The opposite: I'm sticking with more focused tools (including the ones I'm making myself) and the UNIX philosophy. PAPER is scoped to implement a lot of useful tools for managing packages and environments, but it's still low-level (and unlike Pip, I'm starting with an explicit API). It won't manage a project for you, won't install Python, will have no [tool] config in pyproject.toml... it's really intended as a user tool, with overlapping uses for developers. On the other side, bbbb is meant to hook everything up so that you can run a build step (unlike Flit), choose which files are in the distribution, have all the wheel book-keeping taken care of... but things like locating or invoking a compiler are out of scope. A full dev toolchain would include both, plus some kind of Make-like system (I have a vague design for one), a build front-end (`build` works fine except that it's hard-coded to use either pip or uv to make environments, so I might make a separate PAPER plugin...), an uploader (`twine` is fine, really!) and probably your own additional scripts according to personal preference.
If you are playing around locally, and or uploading to open source like github or pypi, then its fine to use.
For production code that is critical, the entire "build" process needs to be pure local processing/copy - i.e nothing downloaded from the internet, anything that is compiled needs to be done with local tools that are already installed.
I.e for python project deployments, the right way of doing this with containers for is to build a core image where you do run all the install commands that download stuff from the internet, and the actual production build dockerfile involves only copying files to the library locations, and the final run command.
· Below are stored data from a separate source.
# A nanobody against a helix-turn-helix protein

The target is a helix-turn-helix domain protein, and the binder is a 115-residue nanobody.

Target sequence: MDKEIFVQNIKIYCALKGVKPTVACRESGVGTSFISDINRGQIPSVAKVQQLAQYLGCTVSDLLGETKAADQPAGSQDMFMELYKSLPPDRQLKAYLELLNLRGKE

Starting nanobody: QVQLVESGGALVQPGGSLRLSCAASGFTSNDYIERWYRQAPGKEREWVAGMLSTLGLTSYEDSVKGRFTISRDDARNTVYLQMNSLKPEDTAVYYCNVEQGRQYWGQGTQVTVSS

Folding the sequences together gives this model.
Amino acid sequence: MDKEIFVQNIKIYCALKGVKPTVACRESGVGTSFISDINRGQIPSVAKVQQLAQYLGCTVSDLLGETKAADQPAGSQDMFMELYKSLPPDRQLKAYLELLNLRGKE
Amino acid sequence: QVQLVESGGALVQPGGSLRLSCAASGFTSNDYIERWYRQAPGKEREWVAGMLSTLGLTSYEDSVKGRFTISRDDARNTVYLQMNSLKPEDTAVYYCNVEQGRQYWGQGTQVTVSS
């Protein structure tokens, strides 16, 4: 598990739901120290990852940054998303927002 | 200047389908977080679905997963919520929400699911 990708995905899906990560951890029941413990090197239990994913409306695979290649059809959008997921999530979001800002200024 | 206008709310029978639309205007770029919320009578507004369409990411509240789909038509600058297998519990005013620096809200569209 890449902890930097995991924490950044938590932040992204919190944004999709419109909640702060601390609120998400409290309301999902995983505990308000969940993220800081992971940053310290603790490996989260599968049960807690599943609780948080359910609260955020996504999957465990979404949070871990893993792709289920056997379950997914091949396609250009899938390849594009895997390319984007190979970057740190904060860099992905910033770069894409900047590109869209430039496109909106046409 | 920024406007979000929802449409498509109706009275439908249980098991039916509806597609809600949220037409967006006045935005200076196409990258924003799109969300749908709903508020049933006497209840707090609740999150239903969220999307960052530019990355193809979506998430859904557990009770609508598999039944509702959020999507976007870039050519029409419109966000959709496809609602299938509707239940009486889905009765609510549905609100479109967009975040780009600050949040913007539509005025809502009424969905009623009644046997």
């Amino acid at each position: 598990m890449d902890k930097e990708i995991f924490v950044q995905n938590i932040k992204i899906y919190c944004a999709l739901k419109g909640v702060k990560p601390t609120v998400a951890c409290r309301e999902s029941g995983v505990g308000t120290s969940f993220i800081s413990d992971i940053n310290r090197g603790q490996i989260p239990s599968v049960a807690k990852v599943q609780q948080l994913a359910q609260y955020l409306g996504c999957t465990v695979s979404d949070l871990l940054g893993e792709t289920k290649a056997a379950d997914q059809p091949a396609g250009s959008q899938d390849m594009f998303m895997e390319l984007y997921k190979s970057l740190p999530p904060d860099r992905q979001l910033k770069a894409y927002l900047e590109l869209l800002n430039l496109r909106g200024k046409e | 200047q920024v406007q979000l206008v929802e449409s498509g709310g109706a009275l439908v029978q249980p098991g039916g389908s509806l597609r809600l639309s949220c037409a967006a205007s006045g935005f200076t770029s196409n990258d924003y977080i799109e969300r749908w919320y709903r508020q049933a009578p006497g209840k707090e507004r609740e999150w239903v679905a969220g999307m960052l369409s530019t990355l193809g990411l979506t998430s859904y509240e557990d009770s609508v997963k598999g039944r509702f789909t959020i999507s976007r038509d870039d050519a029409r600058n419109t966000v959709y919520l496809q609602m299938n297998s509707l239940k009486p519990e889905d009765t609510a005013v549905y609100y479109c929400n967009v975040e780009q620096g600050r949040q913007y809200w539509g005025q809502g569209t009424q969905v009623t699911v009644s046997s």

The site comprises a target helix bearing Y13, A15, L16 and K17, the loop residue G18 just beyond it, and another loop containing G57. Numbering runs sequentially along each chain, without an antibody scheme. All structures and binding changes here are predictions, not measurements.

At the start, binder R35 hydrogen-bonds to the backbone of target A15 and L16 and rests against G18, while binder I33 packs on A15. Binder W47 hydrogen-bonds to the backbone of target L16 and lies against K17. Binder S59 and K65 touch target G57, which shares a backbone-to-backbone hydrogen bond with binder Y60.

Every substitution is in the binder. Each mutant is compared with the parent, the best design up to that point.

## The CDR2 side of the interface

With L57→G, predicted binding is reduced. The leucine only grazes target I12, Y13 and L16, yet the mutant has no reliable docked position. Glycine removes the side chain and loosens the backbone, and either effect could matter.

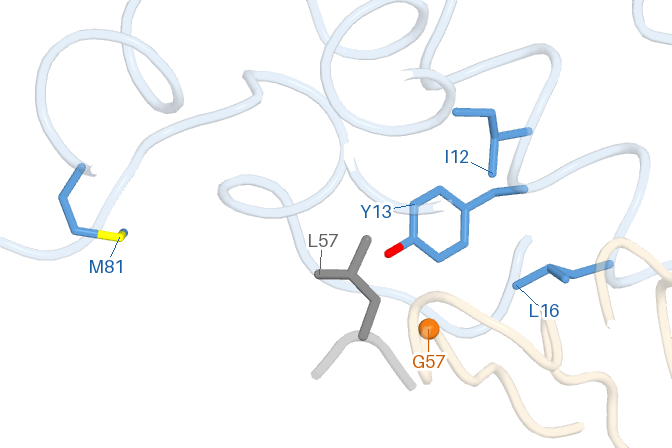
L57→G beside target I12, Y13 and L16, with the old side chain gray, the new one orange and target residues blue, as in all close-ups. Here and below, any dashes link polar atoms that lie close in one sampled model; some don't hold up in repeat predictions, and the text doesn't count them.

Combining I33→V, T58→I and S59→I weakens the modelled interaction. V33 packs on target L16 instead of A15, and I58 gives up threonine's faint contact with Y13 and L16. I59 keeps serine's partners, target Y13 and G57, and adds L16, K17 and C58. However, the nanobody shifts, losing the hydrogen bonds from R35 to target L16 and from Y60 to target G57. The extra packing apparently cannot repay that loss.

You don't need to "build" packages with anything (unless of course your package contains C dependencies, which is a whole nother can of worms).
I think the desire for something like UV comes from the fact that people just don't think about what is going under the hood. Its somewhat understandable if you are a data scientist that just uses python for math, but for people in computer science/engineering, they really should be able to use python as is without any external tools.